Mir macht die Arbeit mit alten Menschen und Demenzkranken Freude. Jetzt. Mit 54 Jahren. Jetzt ist es genau richtig für mich. Wobei ich das nur nebenberuflich mache, einzelnd oder in Gruppen.
Ich habe keine Lust mehr, mit Kindern zu arbeiten, wo die Verantwortung mir größer erscheint, weil sie noch ihre ganzes Leben meistern müssen und im sozialen Umfeld mit entsprechenden Erwartungen eingebunden sind.
Ich finde es mittlerweile ein sehr gutes Arbeitsfeld.
Der Sterberei entgeht man auch nicht wirklich: Eine sehr gute Ergotherapeutin, von der ich sehr viel gelernt habe, berichtete von ihrem Weg ins Seniorenwohnheim: Sie arbeitete auf der Kinderstation einen Krankenhauses und erlebte hautnah, wie dort ein Säugling starb........Da sie dies nicht aushielt, fand sie ihren Platz in der Geriatrie.
Ich hoffe, dass ich dir mit diesen Schilderungen etwas geholfen habe.
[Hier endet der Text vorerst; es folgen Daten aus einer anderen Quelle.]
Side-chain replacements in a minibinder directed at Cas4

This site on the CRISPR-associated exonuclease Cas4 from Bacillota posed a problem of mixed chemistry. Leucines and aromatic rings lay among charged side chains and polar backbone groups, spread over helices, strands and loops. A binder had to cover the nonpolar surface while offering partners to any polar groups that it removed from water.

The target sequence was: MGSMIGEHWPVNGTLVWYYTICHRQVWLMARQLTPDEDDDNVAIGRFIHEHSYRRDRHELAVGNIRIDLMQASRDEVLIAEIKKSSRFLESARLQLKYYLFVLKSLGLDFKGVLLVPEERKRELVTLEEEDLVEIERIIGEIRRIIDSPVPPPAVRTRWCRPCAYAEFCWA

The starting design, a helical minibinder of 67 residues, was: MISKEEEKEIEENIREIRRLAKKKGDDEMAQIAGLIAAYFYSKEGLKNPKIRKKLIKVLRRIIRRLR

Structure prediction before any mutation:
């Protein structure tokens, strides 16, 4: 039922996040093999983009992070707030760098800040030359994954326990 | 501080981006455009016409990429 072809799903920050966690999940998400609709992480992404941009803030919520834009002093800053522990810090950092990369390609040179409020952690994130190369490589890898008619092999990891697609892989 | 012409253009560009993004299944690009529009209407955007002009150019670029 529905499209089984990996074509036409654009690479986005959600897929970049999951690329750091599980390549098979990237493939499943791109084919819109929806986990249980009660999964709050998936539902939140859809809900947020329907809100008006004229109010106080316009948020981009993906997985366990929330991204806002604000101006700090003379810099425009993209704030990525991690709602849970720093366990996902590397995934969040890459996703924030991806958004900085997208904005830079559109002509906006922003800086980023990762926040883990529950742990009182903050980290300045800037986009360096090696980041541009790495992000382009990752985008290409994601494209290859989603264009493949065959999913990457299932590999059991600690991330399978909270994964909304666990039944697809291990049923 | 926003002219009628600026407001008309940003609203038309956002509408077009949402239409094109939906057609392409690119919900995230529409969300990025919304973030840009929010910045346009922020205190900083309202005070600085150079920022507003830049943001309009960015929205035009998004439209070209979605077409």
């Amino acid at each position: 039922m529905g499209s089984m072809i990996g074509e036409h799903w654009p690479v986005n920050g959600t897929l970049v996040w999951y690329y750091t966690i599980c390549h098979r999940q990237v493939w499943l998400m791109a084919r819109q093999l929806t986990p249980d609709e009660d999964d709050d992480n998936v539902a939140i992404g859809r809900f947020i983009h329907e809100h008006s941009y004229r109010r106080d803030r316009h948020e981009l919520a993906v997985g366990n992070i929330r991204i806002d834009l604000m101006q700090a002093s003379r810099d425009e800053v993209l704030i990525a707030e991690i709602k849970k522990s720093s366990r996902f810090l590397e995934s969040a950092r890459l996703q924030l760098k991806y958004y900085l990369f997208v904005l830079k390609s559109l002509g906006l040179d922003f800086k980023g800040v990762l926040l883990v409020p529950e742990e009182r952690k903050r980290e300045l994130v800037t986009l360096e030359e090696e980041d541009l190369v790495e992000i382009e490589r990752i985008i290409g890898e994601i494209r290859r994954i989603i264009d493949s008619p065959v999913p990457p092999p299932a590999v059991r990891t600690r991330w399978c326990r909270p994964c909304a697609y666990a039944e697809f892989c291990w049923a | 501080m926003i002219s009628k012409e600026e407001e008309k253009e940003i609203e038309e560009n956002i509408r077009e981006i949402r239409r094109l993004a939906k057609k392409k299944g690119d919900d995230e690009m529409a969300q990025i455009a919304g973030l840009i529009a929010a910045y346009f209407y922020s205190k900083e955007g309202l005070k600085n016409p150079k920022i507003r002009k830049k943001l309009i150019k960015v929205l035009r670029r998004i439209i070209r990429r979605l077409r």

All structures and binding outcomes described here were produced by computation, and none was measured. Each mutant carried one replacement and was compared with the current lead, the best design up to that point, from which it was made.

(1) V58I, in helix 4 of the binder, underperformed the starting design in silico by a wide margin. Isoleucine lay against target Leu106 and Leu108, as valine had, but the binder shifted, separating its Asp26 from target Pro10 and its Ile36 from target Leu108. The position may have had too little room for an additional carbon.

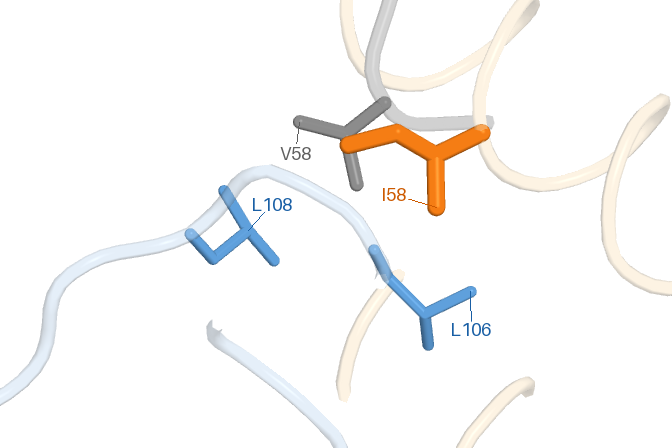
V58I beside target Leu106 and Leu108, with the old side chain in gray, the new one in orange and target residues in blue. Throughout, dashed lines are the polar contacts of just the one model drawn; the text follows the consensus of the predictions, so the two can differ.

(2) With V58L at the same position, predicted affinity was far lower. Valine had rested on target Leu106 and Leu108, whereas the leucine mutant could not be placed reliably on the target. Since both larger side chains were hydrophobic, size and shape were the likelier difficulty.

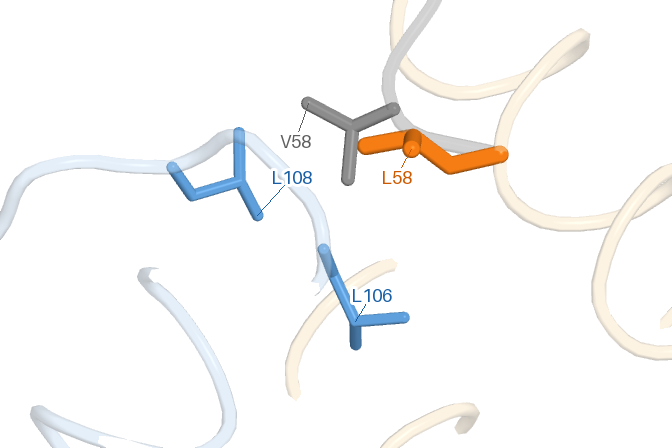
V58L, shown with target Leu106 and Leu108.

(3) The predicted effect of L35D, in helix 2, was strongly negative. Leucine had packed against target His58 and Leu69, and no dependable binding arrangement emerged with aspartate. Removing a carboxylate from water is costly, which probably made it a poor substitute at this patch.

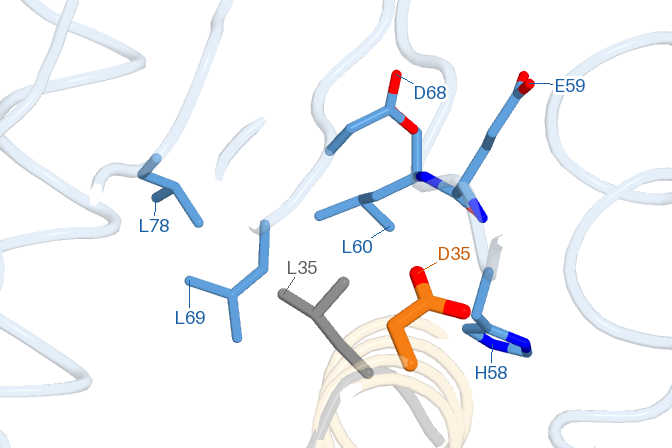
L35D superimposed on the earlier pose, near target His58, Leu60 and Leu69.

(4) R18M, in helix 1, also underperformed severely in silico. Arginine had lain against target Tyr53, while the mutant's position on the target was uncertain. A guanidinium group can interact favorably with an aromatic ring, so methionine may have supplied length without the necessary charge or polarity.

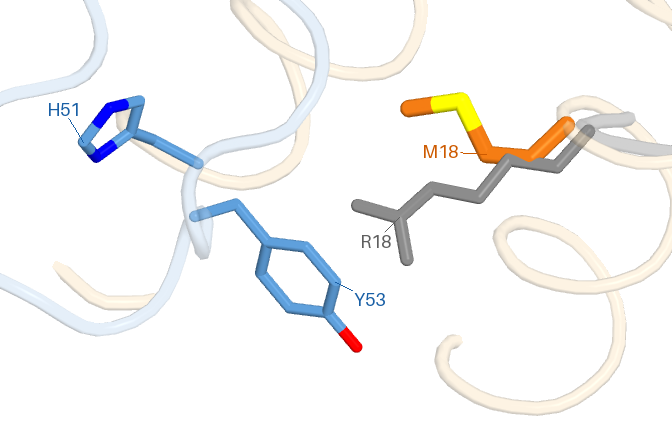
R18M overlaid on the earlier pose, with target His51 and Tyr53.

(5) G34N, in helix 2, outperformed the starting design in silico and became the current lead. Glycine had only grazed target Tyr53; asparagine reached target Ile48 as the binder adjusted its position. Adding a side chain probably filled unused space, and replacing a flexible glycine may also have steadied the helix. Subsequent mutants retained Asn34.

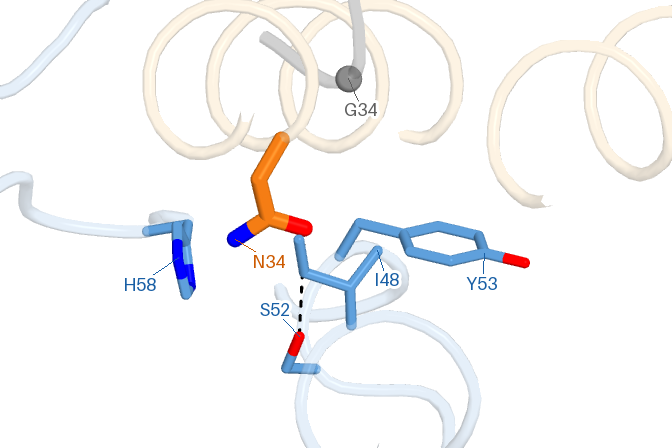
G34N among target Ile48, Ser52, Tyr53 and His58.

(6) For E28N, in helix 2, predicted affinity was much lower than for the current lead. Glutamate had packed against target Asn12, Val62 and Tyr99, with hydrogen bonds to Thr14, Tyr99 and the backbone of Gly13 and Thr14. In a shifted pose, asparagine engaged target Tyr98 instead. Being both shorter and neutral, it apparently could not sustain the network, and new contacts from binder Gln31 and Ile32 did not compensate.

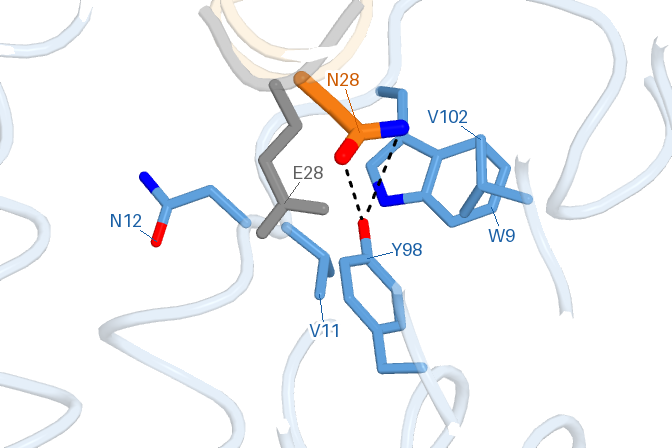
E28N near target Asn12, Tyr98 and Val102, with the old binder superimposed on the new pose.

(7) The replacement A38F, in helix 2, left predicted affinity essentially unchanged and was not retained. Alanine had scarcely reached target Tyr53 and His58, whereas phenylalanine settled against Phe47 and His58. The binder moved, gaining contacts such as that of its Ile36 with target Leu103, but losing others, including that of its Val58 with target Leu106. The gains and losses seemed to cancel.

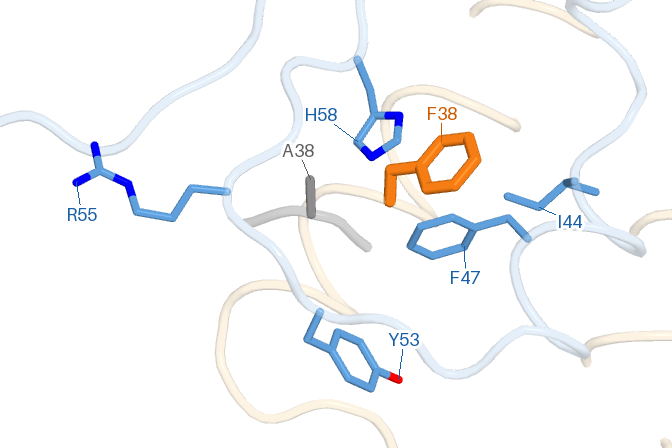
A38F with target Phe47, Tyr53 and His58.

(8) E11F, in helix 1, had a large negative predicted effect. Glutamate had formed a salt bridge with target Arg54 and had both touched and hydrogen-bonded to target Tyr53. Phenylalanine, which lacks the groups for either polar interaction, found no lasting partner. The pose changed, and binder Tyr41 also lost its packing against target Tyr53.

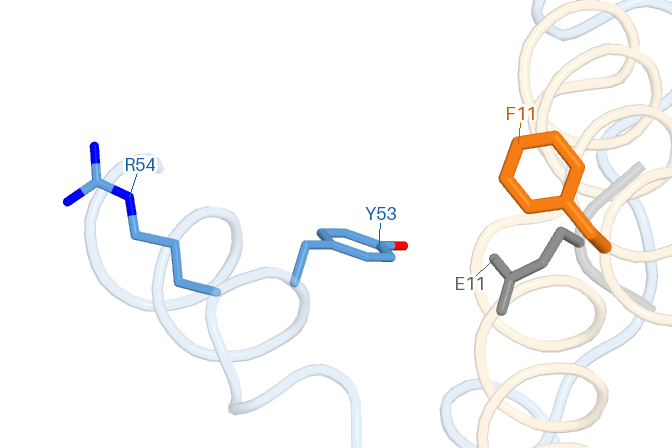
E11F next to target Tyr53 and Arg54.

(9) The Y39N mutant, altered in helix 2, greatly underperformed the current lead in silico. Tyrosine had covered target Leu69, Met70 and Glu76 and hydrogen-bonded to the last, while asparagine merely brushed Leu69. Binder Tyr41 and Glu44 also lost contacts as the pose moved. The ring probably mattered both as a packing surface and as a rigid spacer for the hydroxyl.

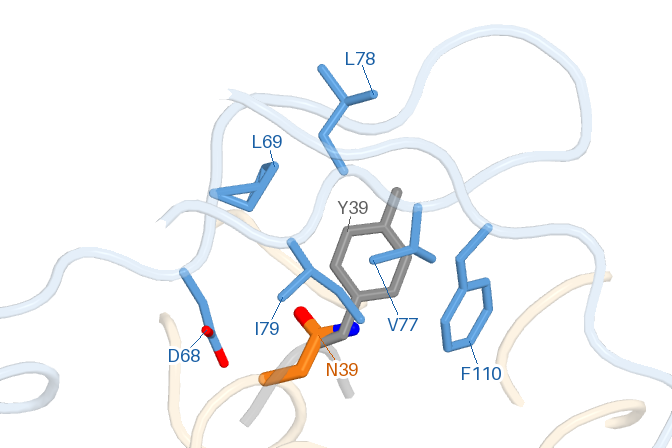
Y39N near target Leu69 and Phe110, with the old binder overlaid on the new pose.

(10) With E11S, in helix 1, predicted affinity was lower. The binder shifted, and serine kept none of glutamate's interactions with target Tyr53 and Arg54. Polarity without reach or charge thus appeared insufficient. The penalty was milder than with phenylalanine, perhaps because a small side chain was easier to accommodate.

Mein Rat wäre zu gucken, was du möchtest. Vielleicht ist es wirklich nicht die Geriatrie oder
keine geriatrische Einrichtung. Das kannst nur du wissen.
Aber wenn es die alten Menschen sind, mit denen du arbeiten möchtest, kannst du persönlich lernen, einen Umgang mit den Problemen der Verschlechterung von Zuständen und Verläufen und dem Sterben, dem Tod zu finden. Validation, Biographiearbeit und Basale Stimulation sind hilfreiche Stichworte. Man muss sich nicht hilflos fühlen. Man kann viel machen - auch wenn es nach außen nicht unbedingt sichtbar ist. Man kann den Menschen begegnen und sie begleiten.
Ich wünsche dir für deinen beruflichen und vor allem persönlichen Weg Geduld und Mut!